I kept all of this with me at all times, either on my back or beside me, always in view and I had chosen each piece for myself. There was no panic in any of my choices. I knew that I had to leave room for other items and treasures that I would find along the way. I had to leave room for myself so that I could grow wings.

I knew that every time I took my bag with me that I didn’t trust him. Could I love someone I didn’t trust? I knew the answer and wasn’t sure how long that I could stay with someone who I didn’t trust, who hadn’t so much as kissed me. We’d done other things, but never that. I knew that it was the most intimate that you could be with another person and Shades and I didn’t share that between us.

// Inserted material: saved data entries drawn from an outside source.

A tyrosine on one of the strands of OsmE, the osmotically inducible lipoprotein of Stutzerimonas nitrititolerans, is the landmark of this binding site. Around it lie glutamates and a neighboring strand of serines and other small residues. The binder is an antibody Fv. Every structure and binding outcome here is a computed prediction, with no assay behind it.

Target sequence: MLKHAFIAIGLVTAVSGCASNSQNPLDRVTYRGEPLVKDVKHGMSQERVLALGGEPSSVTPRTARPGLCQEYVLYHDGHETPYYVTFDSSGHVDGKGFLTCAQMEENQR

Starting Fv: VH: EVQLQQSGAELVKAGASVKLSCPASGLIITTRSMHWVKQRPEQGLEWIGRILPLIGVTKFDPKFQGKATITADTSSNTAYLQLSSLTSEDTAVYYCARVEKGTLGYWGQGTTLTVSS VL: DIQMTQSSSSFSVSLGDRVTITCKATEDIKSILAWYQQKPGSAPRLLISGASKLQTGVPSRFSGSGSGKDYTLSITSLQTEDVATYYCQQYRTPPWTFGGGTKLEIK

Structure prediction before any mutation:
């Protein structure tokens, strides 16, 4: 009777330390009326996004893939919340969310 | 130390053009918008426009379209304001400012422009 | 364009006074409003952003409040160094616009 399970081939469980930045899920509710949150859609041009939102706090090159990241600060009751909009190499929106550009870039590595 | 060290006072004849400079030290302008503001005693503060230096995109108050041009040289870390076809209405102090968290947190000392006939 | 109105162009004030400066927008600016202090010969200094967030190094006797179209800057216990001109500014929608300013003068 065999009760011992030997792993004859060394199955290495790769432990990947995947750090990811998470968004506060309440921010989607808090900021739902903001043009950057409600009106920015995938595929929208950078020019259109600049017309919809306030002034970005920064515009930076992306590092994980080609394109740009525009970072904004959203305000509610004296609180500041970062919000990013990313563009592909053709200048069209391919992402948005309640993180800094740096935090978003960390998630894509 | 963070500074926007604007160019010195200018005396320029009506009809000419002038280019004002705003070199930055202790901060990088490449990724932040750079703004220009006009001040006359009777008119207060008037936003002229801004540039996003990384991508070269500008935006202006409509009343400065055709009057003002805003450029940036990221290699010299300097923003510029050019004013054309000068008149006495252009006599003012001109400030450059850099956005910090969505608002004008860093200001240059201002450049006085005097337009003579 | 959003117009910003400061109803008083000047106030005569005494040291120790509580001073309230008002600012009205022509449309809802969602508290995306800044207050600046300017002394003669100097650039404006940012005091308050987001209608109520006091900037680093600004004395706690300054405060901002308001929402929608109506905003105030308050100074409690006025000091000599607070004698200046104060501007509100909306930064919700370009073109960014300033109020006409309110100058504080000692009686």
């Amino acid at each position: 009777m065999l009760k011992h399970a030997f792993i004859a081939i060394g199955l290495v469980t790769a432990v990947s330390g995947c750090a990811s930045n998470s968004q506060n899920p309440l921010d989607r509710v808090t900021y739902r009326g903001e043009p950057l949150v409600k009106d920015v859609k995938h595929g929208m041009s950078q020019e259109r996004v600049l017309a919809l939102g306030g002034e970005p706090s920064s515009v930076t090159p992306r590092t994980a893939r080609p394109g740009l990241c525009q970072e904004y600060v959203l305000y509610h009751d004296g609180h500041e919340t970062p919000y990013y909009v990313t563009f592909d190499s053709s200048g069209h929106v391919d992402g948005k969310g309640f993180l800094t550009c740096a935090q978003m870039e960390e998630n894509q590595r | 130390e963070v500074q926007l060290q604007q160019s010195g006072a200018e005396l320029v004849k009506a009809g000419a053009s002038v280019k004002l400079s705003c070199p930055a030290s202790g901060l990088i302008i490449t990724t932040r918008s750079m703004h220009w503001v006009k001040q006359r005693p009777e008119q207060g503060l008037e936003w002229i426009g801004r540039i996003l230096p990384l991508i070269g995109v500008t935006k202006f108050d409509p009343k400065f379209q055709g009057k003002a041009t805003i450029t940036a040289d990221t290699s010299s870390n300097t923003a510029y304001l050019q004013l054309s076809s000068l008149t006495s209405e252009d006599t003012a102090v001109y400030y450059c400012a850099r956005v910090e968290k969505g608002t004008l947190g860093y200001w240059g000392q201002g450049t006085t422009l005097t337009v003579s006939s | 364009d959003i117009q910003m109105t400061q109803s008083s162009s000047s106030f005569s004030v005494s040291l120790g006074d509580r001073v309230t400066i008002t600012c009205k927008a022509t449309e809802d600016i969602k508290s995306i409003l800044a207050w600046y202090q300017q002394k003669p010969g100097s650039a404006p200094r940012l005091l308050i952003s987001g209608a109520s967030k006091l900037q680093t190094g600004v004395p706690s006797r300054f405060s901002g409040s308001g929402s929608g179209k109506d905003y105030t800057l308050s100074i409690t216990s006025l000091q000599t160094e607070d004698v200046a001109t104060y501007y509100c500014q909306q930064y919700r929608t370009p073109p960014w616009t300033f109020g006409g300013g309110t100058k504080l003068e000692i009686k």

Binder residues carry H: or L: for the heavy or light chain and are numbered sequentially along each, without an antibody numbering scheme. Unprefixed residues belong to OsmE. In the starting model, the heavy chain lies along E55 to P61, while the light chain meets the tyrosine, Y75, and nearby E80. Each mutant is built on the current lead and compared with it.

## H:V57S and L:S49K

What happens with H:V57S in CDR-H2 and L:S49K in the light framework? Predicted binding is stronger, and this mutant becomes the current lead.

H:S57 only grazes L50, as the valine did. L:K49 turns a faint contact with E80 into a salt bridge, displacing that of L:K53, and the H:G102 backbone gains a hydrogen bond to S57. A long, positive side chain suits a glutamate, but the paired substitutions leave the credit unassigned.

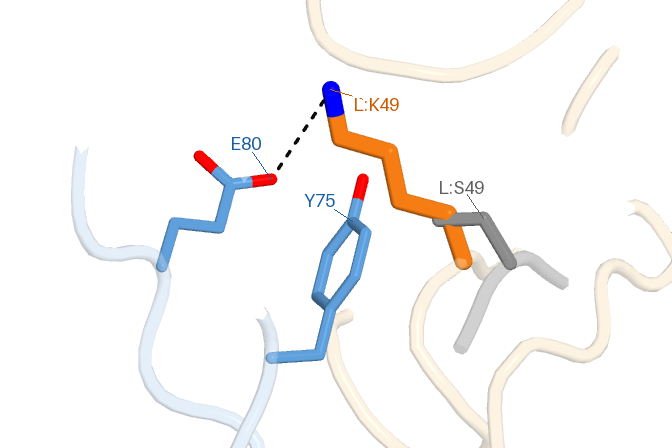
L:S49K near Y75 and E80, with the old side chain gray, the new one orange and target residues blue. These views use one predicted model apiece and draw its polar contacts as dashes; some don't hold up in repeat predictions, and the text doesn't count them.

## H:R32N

I knew the signs were there and that this was only the fist step along on this new journey.

I had no idea where it would take me, but I knew that I had packed my talismans and brought them with me for some semblance of normalcy. Less a bag of personal items, it was a bag that contained what I thought contained magic. I just wondered where that magic would take me.

I lay there at nighttime, Shades shirtless beside me, listening to his breathing as he slept. His snores sounded like the wind as I looked at the night stars outside the window, the air hot with the heat of summer, a candle we had lit earlier beginning to sputter.

As I fell asleep, I watched the shadows on the walls and wondered what I would become.